The second time, not long after that, he had rounded on her without warning and just demanded, ‘Why are you following me?’
Maure had blinked at him. ‘For a lot of complicated reasons,’ she told him; then, as he was turning away once more, she found herself desperate to keep him talking in case she could prise that meaning from him. ‘And one simple one: I don’t have the first idea where I am. Following you’s better than nothing.’
‘You’re by the Exalsee,’ Totho had spat back.
‘Good.’ She had nodded, desperately earnest. ‘What’s an exalcy? Is it like a principality?’
He had just stared. ‘It’s this.’ A gauntleted hand waved across the water that ran all the way to the horizon. ‘It’s basically the thing people know about this part of the world. How can you not know this?’

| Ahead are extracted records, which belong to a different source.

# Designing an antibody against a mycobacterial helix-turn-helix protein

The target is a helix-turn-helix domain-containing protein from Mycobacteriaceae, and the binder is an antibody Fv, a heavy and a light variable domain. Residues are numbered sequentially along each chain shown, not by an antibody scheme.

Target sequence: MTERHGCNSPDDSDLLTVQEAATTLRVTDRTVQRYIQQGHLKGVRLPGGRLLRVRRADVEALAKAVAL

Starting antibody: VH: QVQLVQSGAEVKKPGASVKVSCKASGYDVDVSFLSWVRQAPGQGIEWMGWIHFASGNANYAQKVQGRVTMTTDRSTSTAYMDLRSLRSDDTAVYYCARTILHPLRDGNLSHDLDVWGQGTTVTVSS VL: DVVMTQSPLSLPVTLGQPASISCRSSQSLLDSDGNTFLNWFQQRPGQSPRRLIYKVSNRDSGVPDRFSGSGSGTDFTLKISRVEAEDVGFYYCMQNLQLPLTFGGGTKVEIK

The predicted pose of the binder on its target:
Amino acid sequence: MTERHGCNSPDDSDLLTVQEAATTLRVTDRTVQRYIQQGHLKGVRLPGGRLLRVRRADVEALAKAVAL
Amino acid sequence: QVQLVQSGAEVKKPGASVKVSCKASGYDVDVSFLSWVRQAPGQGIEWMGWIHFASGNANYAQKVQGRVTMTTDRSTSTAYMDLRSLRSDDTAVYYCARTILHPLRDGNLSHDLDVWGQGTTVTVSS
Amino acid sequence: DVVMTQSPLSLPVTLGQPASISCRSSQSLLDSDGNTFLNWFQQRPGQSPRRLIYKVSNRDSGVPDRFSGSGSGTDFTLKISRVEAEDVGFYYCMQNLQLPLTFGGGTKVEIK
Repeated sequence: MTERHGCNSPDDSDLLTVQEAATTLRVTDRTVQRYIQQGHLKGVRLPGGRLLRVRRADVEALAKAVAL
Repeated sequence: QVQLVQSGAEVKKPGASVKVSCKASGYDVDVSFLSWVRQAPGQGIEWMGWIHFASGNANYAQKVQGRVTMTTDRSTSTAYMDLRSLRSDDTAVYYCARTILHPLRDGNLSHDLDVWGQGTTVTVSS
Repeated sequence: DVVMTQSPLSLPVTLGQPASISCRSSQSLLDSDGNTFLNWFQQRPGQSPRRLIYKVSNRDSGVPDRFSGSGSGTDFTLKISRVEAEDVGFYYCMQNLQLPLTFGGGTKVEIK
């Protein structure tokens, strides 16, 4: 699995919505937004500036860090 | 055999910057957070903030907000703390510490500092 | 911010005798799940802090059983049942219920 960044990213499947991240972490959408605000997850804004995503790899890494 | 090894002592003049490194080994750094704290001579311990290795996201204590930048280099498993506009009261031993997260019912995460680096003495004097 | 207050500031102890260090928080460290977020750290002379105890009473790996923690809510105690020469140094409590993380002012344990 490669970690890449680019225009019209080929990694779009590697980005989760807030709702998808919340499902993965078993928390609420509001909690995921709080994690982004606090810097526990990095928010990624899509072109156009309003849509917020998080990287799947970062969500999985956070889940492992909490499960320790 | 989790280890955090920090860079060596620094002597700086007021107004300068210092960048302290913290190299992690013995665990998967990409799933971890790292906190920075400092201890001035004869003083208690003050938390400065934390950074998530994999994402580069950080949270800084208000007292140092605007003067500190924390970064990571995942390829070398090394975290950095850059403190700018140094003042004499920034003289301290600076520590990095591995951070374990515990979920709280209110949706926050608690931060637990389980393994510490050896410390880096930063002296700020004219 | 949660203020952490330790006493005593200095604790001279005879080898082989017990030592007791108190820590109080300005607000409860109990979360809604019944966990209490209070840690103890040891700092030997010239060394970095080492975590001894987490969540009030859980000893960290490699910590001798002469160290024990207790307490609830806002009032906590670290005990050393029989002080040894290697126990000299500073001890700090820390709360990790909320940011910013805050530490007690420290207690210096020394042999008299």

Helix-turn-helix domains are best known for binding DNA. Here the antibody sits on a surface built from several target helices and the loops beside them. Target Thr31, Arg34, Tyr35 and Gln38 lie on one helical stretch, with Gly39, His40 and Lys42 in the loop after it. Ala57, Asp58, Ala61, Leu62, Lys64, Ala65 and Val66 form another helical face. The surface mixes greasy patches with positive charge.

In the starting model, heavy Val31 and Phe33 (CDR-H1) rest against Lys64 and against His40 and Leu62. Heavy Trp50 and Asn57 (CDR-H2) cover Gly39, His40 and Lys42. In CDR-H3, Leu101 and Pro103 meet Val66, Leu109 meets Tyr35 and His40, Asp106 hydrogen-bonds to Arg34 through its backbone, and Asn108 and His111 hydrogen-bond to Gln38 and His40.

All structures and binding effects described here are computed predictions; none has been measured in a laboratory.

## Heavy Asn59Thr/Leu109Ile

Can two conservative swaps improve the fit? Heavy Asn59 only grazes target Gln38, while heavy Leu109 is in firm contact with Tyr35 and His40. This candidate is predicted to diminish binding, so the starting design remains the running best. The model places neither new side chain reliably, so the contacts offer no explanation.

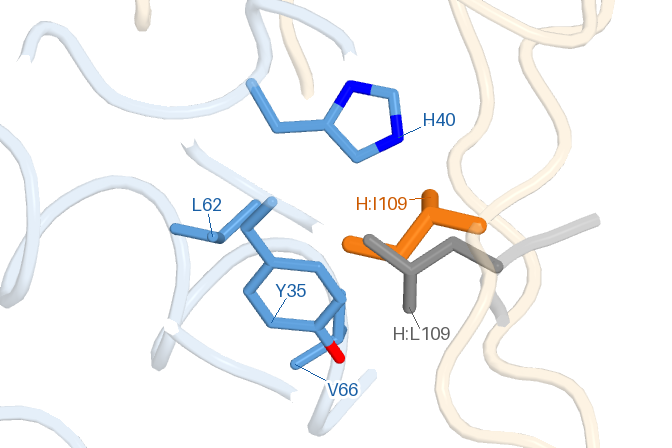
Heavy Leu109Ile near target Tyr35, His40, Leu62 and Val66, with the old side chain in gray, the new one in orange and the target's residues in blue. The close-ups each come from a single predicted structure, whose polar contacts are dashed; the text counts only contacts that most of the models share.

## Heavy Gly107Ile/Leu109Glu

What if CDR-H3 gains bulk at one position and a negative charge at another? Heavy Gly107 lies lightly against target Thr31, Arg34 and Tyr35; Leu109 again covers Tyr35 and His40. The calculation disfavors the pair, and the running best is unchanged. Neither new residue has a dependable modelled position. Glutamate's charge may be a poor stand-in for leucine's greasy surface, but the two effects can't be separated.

‘I was never here before!’ she snapped at him, feeling the keen unfairness of it all – she, who had counted herself well-travelled once. ‘I come from the Commonweal, understand? I have not the first idea where any of this is!’
For a moment she thought that he might even be sympathetic – but, no, it was just that she had now furnished him with an excuse to explain her away. ‘What, you’re an escaped slave? The Imperials brought you here?’
‘No, I told you. Che—!’
He had snapped, lunging for her – she had skipped back out of his way the first time but his armour didn’t slow him half as much as she expected and, on the second try, he had one of her wrists in his metal grip.
‘You don’t know Che!’ He had bellowed into her face. ‘Shut up about Che! You don’t know her and you don’t know me! I’ll . . .’ Looking into that incandescent expression, it was easy for Maure to finish that bitten-off sentence: I’ll kill you if you say her name again. He must have seen something in her frightened face – a woman only a few years his senior, and just as lost as he was – and he had just flung her hand away and marched on, bunching his shoulders against her inevitable, unsheddable presence, now dogging his heels like some part of his shadow that had become detached but would not just go away.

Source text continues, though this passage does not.